The findings have been published in two papers in Nature, one of the world’s leading multidisciplinary scientific publications.
The RNA breakthrough builds on existing, similar gene technology, known as CRISPR (Clustered Regularly Interspaced Short Palindromic Repeats). CRISPR is used by research scientists to selectively modify the DNA of living organisms, and was adapted for use in the laboratory from naturally occurring genome editing systems found in bacteria.
CRISPR uses enzymes to act as ‘genetic scissors’
CRISPR uses enzymes to act as ‘genetic scissors’, to cut DNA at chosen sites on the genome, after which a cell’s repair mechanisms kicks in, to facilitate DNA repair.
The CRISPR breakthrough was discovered by Jennifer Doudna, Professor of Biochemistry, Biophysics & Structural Biology at the University of California, Berkeley, and Emmanuelle Charpentier, a French professor and researcher in microbiology, genetics, and biochemistry.

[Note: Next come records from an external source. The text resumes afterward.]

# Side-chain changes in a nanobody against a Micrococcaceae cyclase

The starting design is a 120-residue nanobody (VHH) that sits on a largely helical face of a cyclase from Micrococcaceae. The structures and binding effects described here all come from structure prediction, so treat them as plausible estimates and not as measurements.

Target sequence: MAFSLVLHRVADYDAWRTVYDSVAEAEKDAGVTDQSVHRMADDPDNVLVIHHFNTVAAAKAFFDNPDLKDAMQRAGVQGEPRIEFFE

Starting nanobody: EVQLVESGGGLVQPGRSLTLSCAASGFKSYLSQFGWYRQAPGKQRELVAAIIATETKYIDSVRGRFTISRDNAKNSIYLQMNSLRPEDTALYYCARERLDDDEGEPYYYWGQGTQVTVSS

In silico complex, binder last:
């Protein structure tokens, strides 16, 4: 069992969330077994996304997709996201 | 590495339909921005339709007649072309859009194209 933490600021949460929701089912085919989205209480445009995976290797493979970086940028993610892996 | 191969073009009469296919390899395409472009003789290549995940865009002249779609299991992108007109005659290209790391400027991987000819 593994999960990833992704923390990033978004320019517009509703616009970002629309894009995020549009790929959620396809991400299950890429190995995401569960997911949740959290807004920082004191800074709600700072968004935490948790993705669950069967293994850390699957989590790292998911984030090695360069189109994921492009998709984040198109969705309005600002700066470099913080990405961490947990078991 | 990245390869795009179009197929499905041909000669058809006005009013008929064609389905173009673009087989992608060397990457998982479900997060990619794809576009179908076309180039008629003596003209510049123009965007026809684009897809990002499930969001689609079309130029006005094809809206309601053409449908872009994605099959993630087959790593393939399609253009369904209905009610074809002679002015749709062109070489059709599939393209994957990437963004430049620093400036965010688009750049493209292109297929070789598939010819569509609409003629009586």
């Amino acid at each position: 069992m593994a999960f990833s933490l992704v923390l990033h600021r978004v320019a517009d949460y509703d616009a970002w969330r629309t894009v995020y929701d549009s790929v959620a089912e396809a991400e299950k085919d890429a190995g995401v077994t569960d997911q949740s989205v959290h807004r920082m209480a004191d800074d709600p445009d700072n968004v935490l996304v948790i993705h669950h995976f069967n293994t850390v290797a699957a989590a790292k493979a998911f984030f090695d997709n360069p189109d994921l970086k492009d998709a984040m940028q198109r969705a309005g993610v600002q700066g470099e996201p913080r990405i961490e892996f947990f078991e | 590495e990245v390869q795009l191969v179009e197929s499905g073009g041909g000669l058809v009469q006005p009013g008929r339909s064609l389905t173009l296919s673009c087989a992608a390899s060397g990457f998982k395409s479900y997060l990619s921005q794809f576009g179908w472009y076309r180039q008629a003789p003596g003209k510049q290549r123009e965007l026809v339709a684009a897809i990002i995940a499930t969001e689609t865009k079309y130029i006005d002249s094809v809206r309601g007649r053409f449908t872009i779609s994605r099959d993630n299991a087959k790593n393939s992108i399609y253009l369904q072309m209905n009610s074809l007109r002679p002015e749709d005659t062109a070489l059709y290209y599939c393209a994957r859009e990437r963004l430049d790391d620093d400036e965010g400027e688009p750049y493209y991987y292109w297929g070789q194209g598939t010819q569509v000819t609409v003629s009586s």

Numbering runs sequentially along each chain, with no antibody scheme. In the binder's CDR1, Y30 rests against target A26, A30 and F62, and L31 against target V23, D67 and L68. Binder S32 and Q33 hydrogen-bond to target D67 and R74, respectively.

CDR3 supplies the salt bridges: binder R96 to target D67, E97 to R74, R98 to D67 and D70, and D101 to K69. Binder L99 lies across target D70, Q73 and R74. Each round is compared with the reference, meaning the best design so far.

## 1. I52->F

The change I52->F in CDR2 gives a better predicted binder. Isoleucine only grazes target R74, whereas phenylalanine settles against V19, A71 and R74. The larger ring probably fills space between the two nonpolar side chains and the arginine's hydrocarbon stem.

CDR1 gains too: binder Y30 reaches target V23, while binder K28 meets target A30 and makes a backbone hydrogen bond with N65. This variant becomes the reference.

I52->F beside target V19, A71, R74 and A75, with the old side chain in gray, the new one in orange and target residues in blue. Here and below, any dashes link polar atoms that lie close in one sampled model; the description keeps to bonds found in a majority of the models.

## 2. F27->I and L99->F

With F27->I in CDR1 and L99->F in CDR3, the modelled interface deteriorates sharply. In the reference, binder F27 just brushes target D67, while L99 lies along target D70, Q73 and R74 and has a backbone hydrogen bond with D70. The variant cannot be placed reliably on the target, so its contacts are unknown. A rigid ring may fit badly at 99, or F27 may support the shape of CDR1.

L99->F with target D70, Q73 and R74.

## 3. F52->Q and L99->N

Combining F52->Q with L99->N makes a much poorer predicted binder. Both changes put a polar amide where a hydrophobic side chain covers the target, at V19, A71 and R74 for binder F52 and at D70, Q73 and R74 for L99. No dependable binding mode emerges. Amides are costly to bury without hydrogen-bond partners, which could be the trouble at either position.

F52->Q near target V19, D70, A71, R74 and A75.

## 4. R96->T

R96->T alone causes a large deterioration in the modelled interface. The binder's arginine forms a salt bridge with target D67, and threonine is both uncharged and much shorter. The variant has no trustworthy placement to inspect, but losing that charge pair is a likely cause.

The pair won the 2020 Nobel Prize in Chemistry for their work.
The new RNA technique has only been tested in bacteria, but if it works in human cells, it “could be revolutionary”, Patrick Hsu of the Arc Institute in Palo Alto, California – a co-author of the papers – said in a press briefing.
He added that the RNA technique “has the ability to make genetic changes that are thousands of bases long”. This, he added, “is much larger than is practical with the CRISPR genome-editing system, without breaking DNA”.
The multiple steps of DNA repair that are triggered by CRISPR are unnecessary with the bridge repair system, Hsu pointed out, adding that this makes it a more efficient process.